____ Task data

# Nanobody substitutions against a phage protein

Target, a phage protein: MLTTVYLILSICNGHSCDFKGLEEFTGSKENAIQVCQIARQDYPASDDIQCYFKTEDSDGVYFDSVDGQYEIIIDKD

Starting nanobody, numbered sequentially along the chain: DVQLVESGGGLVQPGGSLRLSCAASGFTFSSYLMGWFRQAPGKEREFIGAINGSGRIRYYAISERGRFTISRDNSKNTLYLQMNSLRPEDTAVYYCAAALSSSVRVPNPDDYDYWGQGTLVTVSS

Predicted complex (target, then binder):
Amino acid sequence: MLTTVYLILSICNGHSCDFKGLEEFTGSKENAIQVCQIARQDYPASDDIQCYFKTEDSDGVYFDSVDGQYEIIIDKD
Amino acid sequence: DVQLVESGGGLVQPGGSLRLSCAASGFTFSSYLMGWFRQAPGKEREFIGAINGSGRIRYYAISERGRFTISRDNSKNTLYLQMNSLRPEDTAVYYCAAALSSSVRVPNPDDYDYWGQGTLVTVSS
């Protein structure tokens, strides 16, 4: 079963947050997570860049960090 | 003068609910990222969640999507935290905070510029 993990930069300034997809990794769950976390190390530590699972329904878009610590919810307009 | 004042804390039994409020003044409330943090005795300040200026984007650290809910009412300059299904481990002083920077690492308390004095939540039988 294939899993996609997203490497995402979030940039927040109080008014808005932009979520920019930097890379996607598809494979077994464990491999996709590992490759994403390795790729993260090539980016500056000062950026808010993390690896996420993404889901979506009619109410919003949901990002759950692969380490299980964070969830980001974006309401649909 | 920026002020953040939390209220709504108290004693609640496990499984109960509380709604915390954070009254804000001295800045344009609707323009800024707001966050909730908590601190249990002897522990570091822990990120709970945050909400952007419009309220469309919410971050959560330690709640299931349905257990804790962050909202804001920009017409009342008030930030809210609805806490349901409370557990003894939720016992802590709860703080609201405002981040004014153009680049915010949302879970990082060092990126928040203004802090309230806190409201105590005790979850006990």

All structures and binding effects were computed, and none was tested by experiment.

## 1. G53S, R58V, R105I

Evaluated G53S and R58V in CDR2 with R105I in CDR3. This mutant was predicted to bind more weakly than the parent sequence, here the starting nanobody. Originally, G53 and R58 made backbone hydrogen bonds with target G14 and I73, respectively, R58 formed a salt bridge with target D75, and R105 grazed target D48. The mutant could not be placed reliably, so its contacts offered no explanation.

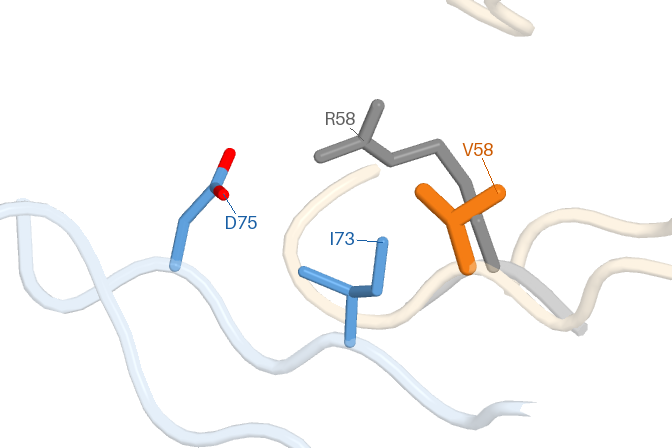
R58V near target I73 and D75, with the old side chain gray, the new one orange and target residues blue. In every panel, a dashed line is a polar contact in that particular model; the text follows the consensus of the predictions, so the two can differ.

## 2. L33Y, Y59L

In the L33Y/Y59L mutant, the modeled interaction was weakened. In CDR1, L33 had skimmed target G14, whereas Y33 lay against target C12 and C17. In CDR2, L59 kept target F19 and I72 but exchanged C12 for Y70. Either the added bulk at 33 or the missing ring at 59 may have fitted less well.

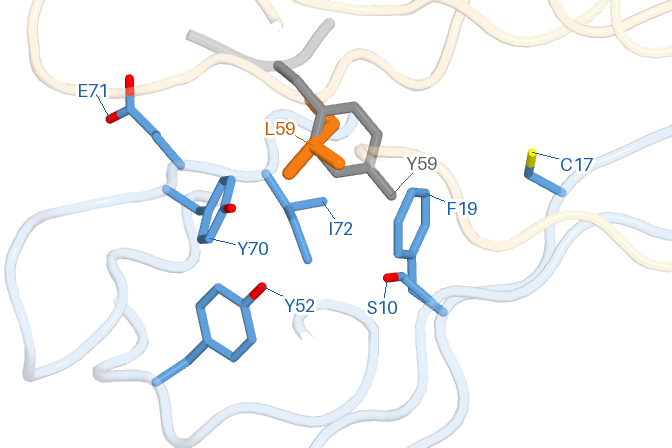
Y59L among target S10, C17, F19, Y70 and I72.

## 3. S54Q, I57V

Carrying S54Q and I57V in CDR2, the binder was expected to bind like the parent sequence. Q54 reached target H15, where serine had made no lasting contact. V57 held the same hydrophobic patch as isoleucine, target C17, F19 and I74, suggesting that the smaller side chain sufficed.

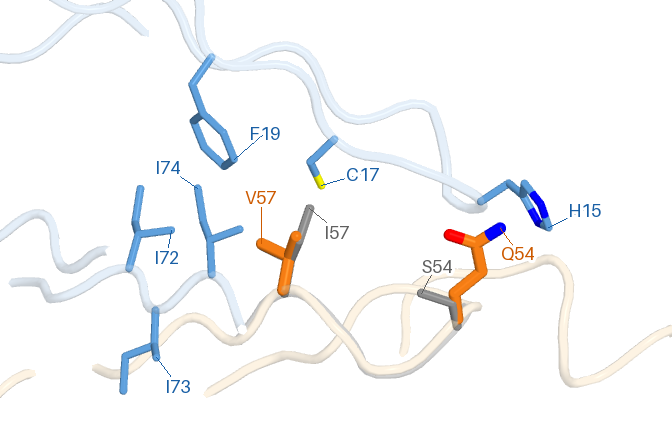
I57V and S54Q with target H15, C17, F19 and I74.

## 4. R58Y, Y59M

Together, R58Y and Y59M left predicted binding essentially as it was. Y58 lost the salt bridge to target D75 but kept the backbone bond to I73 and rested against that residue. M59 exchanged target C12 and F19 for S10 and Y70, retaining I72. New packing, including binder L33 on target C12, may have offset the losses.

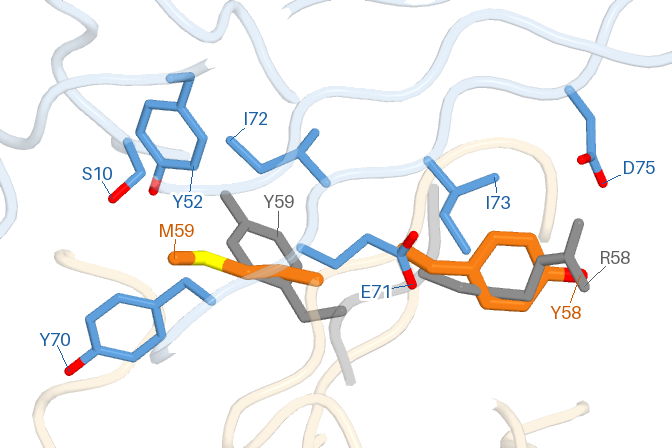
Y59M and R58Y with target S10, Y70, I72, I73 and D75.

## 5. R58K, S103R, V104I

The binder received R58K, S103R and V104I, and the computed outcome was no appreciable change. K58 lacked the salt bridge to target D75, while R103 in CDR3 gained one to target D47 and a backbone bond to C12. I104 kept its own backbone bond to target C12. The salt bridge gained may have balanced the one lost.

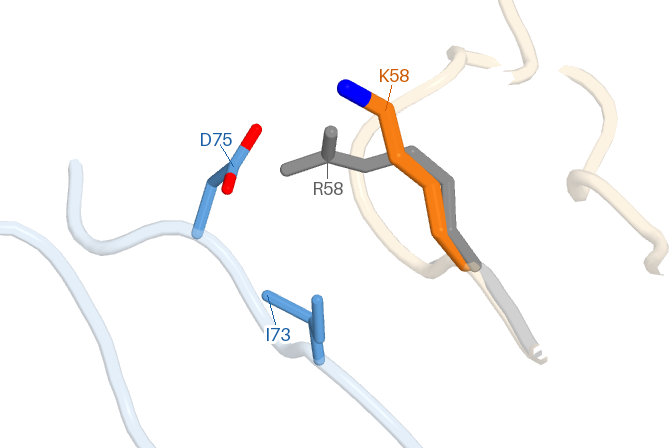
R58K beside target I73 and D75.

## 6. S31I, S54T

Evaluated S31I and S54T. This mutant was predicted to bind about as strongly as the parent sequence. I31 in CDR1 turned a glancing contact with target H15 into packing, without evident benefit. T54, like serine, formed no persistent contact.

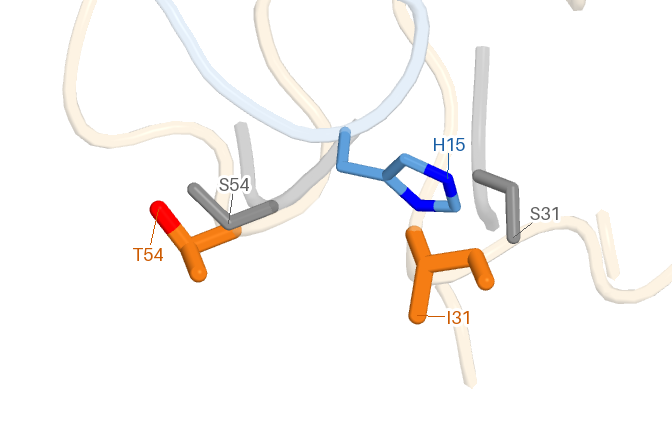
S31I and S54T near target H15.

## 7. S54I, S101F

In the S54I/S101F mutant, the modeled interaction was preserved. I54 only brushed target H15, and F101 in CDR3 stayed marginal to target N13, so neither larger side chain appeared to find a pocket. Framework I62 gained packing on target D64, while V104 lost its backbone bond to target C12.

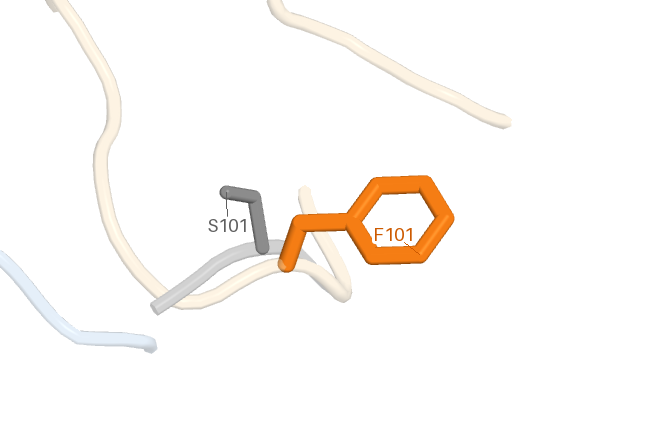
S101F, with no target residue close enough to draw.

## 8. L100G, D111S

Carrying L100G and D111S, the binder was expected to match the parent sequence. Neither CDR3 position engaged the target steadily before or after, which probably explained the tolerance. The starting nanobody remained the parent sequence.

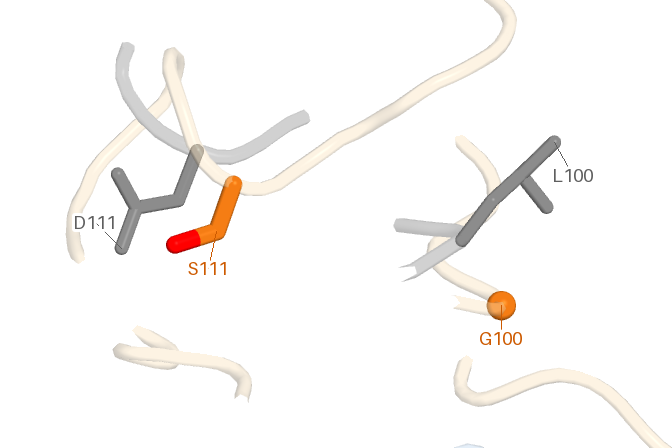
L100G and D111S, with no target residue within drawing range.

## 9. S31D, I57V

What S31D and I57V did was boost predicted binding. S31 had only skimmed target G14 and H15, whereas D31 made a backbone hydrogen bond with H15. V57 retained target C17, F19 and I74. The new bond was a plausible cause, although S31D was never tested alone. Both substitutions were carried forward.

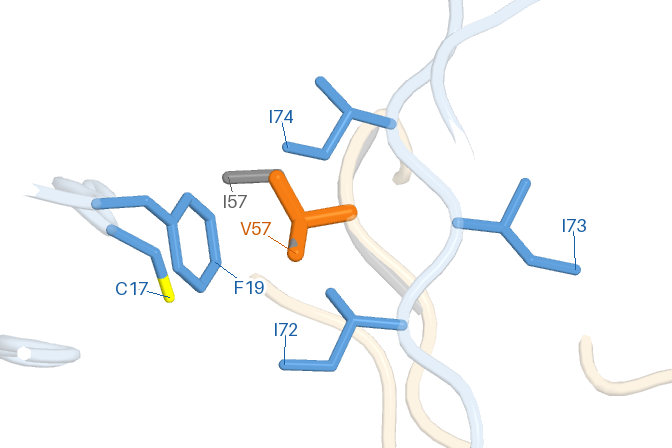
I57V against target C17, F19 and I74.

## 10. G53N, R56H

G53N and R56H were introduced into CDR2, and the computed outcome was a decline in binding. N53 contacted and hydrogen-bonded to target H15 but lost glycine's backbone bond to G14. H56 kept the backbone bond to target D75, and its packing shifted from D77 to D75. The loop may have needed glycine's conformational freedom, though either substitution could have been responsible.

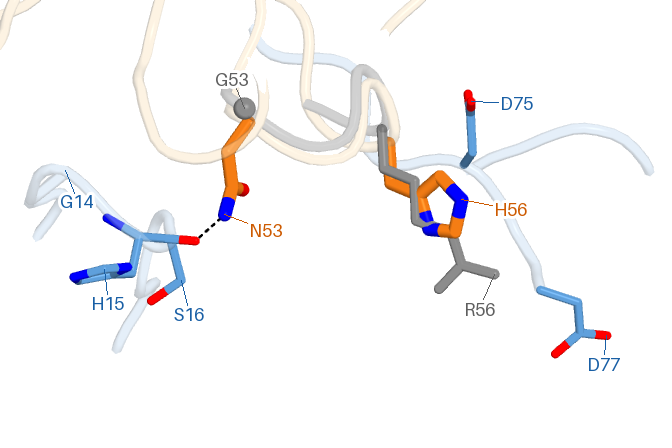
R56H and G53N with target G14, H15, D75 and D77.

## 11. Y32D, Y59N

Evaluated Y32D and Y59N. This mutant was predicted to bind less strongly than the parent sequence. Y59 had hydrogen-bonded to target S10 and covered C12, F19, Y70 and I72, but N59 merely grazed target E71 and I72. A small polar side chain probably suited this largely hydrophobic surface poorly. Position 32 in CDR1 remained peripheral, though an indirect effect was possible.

________

Goal of the exercise =>
Reproduce, word for word, only the lines in the records above from the line with "I57V and S54Q" through the line with "Y59M and R58Y", including both ends; omit the pictures.

Result of the task =>
I57V and S54Q with target H15, C17, F19 and I74.

## 4. R58Y, Y59M

Together, R58Y and Y59M left predicted binding essentially as it was. Y58 lost the salt bridge to target D75 but kept the backbone bond to I73 and rested against that residue. M59 exchanged target C12 and F19 for S10 and Y70, retaining I72. New packing, including binder L33 on target C12, may have offset the losses.

Y59M and R58Y with target S10, Y70, I72, I73 and D75.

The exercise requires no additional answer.